Action item → Copy the records below exactly. Include all of them.

(Stored items from a collection)
◇ ◇ ◇ ◇
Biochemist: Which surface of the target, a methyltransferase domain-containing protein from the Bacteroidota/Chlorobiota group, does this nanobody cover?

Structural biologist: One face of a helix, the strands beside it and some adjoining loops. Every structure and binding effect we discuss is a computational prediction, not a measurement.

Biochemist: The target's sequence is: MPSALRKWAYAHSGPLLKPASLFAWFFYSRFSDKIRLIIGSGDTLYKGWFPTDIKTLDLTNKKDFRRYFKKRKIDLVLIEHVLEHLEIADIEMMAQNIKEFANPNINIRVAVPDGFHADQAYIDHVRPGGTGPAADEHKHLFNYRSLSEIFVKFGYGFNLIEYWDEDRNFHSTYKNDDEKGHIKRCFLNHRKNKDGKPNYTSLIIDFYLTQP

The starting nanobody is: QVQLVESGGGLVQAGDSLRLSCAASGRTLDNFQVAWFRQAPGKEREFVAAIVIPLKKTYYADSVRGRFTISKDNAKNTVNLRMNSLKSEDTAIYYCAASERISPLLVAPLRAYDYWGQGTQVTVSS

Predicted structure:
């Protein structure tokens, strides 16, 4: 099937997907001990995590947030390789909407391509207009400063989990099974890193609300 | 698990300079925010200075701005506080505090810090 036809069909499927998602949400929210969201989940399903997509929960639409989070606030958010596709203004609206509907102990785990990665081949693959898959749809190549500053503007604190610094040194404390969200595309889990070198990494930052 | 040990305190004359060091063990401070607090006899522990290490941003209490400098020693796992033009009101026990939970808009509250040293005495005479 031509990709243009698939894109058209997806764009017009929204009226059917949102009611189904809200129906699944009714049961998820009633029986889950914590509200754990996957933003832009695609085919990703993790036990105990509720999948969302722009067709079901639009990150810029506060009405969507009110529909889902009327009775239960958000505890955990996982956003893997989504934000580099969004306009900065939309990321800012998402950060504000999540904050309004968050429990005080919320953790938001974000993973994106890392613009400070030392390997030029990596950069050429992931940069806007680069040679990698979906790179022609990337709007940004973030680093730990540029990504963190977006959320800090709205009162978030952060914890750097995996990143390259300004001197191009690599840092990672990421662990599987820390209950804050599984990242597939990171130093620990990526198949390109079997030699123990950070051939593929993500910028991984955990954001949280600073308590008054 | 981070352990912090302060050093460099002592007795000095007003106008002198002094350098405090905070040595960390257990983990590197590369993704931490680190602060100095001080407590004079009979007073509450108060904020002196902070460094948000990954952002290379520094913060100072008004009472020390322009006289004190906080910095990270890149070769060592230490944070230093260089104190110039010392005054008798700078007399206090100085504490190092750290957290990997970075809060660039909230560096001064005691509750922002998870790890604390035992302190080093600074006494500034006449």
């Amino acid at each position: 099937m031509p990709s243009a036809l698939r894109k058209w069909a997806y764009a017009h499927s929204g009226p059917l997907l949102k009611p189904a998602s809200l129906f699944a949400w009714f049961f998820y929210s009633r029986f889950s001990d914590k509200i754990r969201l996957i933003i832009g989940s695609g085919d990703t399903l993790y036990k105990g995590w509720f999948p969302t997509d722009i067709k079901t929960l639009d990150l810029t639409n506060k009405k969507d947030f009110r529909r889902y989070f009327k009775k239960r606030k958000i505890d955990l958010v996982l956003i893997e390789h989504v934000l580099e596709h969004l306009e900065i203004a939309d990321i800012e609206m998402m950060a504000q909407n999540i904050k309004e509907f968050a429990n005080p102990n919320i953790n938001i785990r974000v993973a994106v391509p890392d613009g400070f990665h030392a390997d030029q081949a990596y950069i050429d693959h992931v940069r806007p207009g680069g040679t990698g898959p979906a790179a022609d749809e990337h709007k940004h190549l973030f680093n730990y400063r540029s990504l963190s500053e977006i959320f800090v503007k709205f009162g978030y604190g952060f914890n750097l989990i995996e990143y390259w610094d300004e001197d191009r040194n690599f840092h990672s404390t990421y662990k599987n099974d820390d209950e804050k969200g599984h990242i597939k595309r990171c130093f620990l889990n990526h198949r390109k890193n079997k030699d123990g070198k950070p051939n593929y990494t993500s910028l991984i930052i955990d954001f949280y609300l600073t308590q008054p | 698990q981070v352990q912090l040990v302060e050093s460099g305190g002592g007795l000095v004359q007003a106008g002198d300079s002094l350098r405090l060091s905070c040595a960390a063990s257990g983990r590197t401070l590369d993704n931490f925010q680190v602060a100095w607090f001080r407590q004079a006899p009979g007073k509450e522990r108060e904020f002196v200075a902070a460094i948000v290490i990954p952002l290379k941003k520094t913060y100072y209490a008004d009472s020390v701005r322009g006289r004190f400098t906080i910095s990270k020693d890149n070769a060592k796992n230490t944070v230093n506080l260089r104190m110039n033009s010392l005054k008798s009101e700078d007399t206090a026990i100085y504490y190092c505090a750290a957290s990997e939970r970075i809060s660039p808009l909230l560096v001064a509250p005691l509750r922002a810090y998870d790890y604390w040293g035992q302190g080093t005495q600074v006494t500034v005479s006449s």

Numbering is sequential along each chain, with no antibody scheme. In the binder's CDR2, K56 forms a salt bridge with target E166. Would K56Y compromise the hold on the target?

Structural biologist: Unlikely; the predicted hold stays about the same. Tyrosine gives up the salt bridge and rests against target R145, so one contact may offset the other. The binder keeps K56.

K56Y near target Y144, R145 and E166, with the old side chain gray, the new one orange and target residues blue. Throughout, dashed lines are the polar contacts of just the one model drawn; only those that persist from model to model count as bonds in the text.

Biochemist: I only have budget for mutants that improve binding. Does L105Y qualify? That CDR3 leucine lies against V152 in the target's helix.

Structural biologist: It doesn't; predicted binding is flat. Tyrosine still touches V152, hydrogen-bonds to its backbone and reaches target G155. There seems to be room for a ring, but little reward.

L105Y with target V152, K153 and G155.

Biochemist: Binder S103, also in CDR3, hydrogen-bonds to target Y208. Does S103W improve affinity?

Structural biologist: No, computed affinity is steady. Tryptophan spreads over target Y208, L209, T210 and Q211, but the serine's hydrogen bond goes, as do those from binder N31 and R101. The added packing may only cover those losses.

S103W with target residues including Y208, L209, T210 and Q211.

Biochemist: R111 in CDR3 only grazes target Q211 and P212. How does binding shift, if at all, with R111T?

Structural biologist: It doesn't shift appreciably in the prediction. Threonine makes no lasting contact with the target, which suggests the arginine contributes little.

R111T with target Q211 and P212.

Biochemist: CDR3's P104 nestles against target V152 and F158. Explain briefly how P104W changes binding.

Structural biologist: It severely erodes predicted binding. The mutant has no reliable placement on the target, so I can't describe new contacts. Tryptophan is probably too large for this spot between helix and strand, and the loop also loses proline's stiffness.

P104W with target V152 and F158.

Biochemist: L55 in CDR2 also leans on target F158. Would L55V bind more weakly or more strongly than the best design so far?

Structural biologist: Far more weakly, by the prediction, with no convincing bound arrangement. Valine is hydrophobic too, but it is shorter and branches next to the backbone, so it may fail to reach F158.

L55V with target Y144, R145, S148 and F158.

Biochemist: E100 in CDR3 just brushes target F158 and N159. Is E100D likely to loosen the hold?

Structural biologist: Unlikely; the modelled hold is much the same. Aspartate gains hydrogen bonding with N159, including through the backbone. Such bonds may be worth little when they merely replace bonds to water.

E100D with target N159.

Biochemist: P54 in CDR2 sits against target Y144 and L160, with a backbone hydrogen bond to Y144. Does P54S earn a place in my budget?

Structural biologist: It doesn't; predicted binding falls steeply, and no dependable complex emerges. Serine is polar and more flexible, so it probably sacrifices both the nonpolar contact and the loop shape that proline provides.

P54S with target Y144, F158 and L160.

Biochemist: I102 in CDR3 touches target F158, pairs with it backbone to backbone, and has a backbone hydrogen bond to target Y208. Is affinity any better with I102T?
◇ ◇ ◇ ◇
Answer →
Biochemist: Which surface of the target, a methyltransferase domain-containing protein from the Bacteroidota/Chlorobiota group, does this nanobody cover?

Structural biologist: One face of a helix, the strands beside it and some adjoining loops. Every structure and binding effect we discuss is a computational prediction, not a measurement.

Biochemist: The target's sequence is: MPSALRKWAYAHSGPLLKPASLFAWFFYSRFSDKIRLIIGSGDTLYKGWFPTDIKTLDLTNKKDFRRYFKKRKIDLVLIEHVLEHLEIADIEMMAQNIKEFANPNINIRVAVPDGFHADQAYIDHVRPGGTGPAADEHKHLFNYRSLSEIFVKFGYGFNLIEYWDEDRNFHSTYKNDDEKGHIKRCFLNHRKNKDGKPNYTSLIIDFYLTQP

The starting nanobody is: QVQLVESGGGLVQAGDSLRLSCAASGRTLDNFQVAWFRQAPGKEREFVAAIVIPLKKTYYADSVRGRFTISKDNAKNTVNLRMNSLKSEDTAIYYCAASERISPLLVAPLRAYDYWGQGTQVTVSS

Predicted structure:
């Protein structure tokens, strides 16, 4: 099937997907001990995590947030390789909407391509207009400063989990099974890193609300 | 698990300079925010200075701005506080505090810090 036809069909499927998602949400929210969201989940399903997509929960639409989070606030958010596709203004609206509907102990785990990665081949693959898959749809190549500053503007604190610094040194404390969200595309889990070198990494930052 | 040990305190004359060091063990401070607090006899522990290490941003209490400098020693796992033009009101026990939970808009509250040293005495005479 031509990709243009698939894109058209997806764009017009929204009226059917949102009611189904809200129906699944009714049961998820009633029986889950914590509200754990996957933003832009695609085919990703993790036990105990509720999948969302722009067709079901639009990150810029506060009405969507009110529909889902009327009775239960958000505890955990996982956003893997989504934000580099969004306009900065939309990321800012998402950060504000999540904050309004968050429990005080919320953790938001974000993973994106890392613009400070030392390997030029990596950069050429992931940069806007680069040679990698979906790179022609990337709007940004973030680093730990540029990504963190977006959320800090709205009162978030952060914890750097995996990143390259300004001197191009690599840092990672990421662990599987820390209950804050599984990242597939990171130093620990990526198949390109079997030699123990950070051939593929993500910028991984955990954001949280600073308590008054 | 981070352990912090302060050093460099002592007795000095007003106008002198002094350098405090905070040595960390257990983990590197590369993704931490680190602060100095001080407590004079009979007073509450108060904020002196902070460094948000990954952002290379520094913060100072008004009472020390322009006289004190906080910095990270890149070769060592230490944070230093260089104190110039010392005054008798700078007399206090100085504490190092750290957290990997970075809060660039909230560096001064005691509750922002998870790890604390035992302190080093600074006494500034006449």
């Amino acid at each position: 099937m031509p990709s243009a036809l698939r894109k058209w069909a997806y764009a017009h499927s929204g009226p059917l997907l949102k009611p189904a998602s809200l129906f699944a949400w009714f049961f998820y929210s009633r029986f889950s001990d914590k509200i754990r969201l996957i933003i832009g989940s695609g085919d990703t399903l993790y036990k105990g995590w509720f999948p969302t997509d722009i067709k079901t929960l639009d990150l810029t639409n506060k009405k969507d947030f009110r529909r889902y989070f009327k009775k239960r606030k958000i505890d955990l958010v996982l956003i893997e390789h989504v934000l580099e596709h969004l306009e900065i203004a939309d990321i800012e609206m998402m950060a504000q909407n999540i904050k309004e509907f968050a429990n005080p102990n919320i953790n938001i785990r974000v993973a994106v391509p890392d613009g400070f990665h030392a390997d030029q081949a990596y950069i050429d693959h992931v940069r806007p207009g680069g040679t990698g898959p979906a790179a022609d749809e990337h709007k940004h190549l973030f680093n730990y400063r540029s990504l963190s500053e977006i959320f800090v503007k709205f009162g978030y604190g952060f914890n750097l989990i995996e990143y390259w610094d300004e001197d191009r040194n690599f840092h990672s404390t990421y662990k599987n099974d820390d209950e804050k969200g599984h990242i597939k595309r990171c130093f620990l889990n990526h198949r390109k890193n079997k030699d123990g070198k950070p051939n593929y990494t993500s910028l991984i930052i955990d954001f949280y609300l600073t308590q008054p | 698990q981070v352990q912090l040990v302060e050093s460099g305190g002592g007795l000095v004359q007003a106008g002198d300079s002094l350098r405090l060091s905070c040595a960390a063990s257990g983990r590197t401070l590369d993704n931490f925010q680190v602060a100095w607090f001080r407590q004079a006899p009979g007073k509450e522990r108060e904020f002196v200075a902070a460094i948000v290490i990954p952002l290379k941003k520094t913060y100072y209490a008004d009472s020390v701005r322009g006289r004190f400098t906080i910095s990270k020693d890149n070769a060592k796992n230490t944070v230093n506080l260089r104190m110039n033009s010392l005054k008798s009101e700078d007399t206090a026990i100085y504490y190092c505090a750290a957290s990997e939970r970075i809060s660039p808009l909230l560096v001064a509250p005691l509750r922002a810090y998870d790890y604390w040293g035992q302190g080093t005495q600074v006494t500034v005479s006449s």

Numbering is sequential along each chain, with no antibody scheme. In the binder's CDR2, K56 forms a salt bridge with target E166. Would K56Y compromise the hold on the target?

Structural biologist: Unlikely; the predicted hold stays about the same. Tyrosine gives up the salt bridge and rests against target R145, so one contact may offset the other. The binder keeps K56.

K56Y near target Y144, R145 and E166, with the old side chain gray, the new one orange and target residues blue. Throughout, dashed lines are the polar contacts of just the one model drawn; only those that persist from model to model count as bonds in the text.

Biochemist: I only have budget for mutants that improve binding. Does L105Y qualify? That CDR3 leucine lies against V152 in the target's helix.

Structural biologist: It doesn't; predicted binding is flat. Tyrosine still touches V152, hydrogen-bonds to its backbone and reaches target G155. There seems to be room for a ring, but little reward.

L105Y with target V152, K153 and G155.

Biochemist: Binder S103, also in CDR3, hydrogen-bonds to target Y208. Does S103W improve affinity?

Structural biologist: No, computed affinity is steady. Tryptophan spreads over target Y208, L209, T210 and Q211, but the serine's hydrogen bond goes, as do those from binder N31 and R101. The added packing may only cover those losses.

S103W with target residues including Y208, L209, T210 and Q211.

Biochemist: R111 in CDR3 only grazes target Q211 and P212. How does binding shift, if at all, with R111T?

Structural biologist: It doesn't shift appreciably in the prediction. Threonine makes no lasting contact with the target, which suggests the arginine contributes little.

R111T with target Q211 and P212.

Biochemist: CDR3's P104 nestles against target V152 and F158. Explain briefly how P104W changes binding.

Structural biologist: It severely erodes predicted binding. The mutant has no reliable placement on the target, so I can't describe new contacts. Tryptophan is probably too large for this spot between helix and strand, and the loop also loses proline's stiffness.

P104W with target V152 and F158.

Biochemist: L55 in CDR2 also leans on target F158. Would L55V bind more weakly or more strongly than the best design so far?

Structural biologist: Far more weakly, by the prediction, with no convincing bound arrangement. Valine is hydrophobic too, but it is shorter and branches next to the backbone, so it may fail to reach F158.

L55V with target Y144, R145, S148 and F158.

Biochemist: E100 in CDR3 just brushes target F158 and N159. Is E100D likely to loosen the hold?

Structural biologist: Unlikely; the modelled hold is much the same. Aspartate gains hydrogen bonding with N159, including through the backbone. Such bonds may be worth little when they merely replace bonds to water.

E100D with target N159.

Biochemist: P54 in CDR2 sits against target Y144 and L160, with a backbone hydrogen bond to Y144. Does P54S earn a place in my budget?

Structural biologist: It doesn't; predicted binding falls steeply, and no dependable complex emerges. Serine is polar and more flexible, so it probably sacrifices both the nonpolar contact and the loop shape that proline provides.

P54S with target Y144, F158 and L160.

Biochemist: I102 in CDR3 touches target F158, pairs with it backbone to backbone, and has a backbone hydrogen bond to target Y208. Is affinity any better with I102T?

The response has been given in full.